Key Laboratory of Big Data Storage and Management, MIIT, Xi'an 710129, China.
Brain Sci. 2022 Jul 12;12(7):908. doi: 10.3390/brainsci12070908.
In current research processes, mathematical learning has significantly impacted the brain's plasticity and cognitive functions. While biochemical changes in brain have been investigated by magnetic resonance spectroscopy, our study attempts to identify non-math students by using magnetic resonance imaging scans (MRIs). The proposed method crops the left middle front gyrus (MFG) region from the MRI, resulting in a multi-instance classification problem. Then, subspace enhanced contrastive learning is employed on all instances to learn robust deep features, followed by an ensemble classifier based on multiple-layer-perceptron models for student identification. The experiments were conducted on 123 MRIs taken from 72 math students and 51 non-math students. The proposed method arrived at an accuracy of 73.7% for image classification and 91.8% for student classification. Results show the proposed workflow successfully identifies the students who lack mathematical education by using MRI data. This study provides insights into the impact of mathematical education on brain development from structural imaging.

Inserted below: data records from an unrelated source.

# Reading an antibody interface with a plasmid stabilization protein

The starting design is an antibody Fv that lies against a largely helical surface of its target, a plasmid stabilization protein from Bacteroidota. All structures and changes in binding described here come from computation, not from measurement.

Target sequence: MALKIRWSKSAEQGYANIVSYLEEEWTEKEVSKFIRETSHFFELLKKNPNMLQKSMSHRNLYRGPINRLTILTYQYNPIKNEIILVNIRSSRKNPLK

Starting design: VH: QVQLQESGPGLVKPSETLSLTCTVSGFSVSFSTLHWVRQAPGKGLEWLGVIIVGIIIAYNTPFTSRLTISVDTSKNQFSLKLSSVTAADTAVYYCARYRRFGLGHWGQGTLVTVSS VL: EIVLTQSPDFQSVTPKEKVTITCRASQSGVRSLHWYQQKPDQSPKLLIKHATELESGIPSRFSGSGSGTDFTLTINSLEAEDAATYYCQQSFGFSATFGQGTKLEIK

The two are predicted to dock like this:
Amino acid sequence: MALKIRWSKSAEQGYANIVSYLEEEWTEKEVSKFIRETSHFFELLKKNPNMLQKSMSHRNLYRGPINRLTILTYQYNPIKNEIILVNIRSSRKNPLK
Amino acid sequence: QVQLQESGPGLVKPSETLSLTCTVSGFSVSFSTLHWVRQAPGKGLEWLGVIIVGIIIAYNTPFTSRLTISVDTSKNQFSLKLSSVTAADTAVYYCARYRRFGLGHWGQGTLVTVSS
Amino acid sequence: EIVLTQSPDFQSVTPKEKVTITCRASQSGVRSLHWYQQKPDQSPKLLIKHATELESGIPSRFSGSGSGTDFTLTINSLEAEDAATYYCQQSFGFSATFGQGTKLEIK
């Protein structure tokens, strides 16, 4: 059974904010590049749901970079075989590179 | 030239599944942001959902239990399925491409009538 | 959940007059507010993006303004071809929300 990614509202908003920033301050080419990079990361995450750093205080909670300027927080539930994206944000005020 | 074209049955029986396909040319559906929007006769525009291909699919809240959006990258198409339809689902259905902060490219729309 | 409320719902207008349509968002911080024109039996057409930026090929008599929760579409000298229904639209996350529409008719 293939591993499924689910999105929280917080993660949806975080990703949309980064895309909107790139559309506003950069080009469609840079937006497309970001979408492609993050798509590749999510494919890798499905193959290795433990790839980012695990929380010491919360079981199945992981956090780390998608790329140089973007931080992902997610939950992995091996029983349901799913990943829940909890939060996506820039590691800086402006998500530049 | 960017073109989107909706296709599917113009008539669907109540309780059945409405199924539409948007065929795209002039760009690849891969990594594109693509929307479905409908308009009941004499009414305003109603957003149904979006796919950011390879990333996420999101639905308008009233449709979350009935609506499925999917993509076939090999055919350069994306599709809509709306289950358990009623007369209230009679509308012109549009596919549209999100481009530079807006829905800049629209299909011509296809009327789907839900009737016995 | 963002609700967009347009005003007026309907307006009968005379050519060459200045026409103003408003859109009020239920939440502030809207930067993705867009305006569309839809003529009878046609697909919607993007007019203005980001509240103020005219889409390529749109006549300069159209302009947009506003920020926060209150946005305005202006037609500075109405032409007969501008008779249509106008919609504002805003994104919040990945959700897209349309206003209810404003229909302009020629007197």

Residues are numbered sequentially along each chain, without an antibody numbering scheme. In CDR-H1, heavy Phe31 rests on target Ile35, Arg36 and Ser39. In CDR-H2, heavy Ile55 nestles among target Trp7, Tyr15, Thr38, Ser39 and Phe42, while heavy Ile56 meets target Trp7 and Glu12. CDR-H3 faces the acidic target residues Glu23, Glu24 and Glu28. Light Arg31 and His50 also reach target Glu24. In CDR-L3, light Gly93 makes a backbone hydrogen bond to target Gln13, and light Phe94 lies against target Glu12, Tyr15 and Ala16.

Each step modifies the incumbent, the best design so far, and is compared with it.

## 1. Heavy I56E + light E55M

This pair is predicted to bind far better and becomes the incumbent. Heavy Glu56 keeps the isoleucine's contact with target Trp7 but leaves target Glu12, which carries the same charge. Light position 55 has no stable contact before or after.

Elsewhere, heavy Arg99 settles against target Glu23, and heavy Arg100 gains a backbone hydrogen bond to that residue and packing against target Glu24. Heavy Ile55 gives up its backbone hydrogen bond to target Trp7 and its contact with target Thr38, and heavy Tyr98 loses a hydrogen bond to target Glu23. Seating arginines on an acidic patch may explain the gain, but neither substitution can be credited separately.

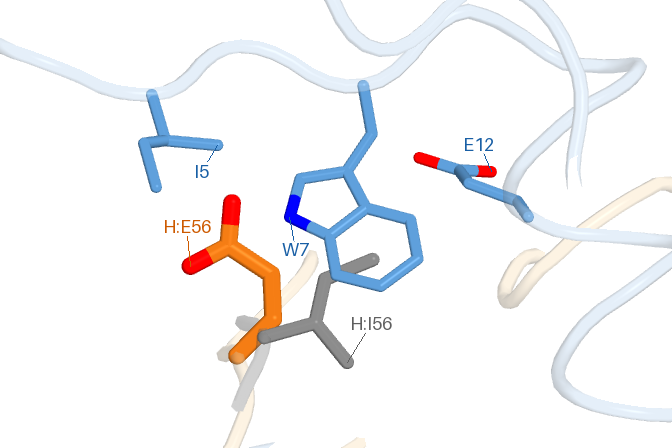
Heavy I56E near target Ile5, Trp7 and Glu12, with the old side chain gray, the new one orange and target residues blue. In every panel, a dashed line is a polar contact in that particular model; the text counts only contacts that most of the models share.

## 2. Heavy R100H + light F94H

在当前的研究过程中,数学学习对大脑的可塑性和认知功能产生了显著影响。虽然已经通过磁共振波谱研究了大脑中的生化变化,但我们的研究试图通过使用磁共振成像扫描(MRI)来识别非数学专业学生。所提出的方法从MRI中裁剪出左中前额叶脑回(MFG)区域,从而产生一个多实例分类问题。然后,对所有实例采用子空间增强对比学习来学习鲁棒的深度特征,接着是基于多层感知器模型的集成分类器用于学生识别。实验是对从72名数学专业学生和51名非数学专业学生那里获取的123份MRI进行的。所提出的方法在图像分类方面的准确率达到了73.7%,在学生分类方面的准确率达到了91.8%。结果表明,所提出的工作流程通过使用MRI数据成功识别出了缺乏数学教育的学生。这项研究从结构成像方面为数学教育对大脑发育的影响提供了见解。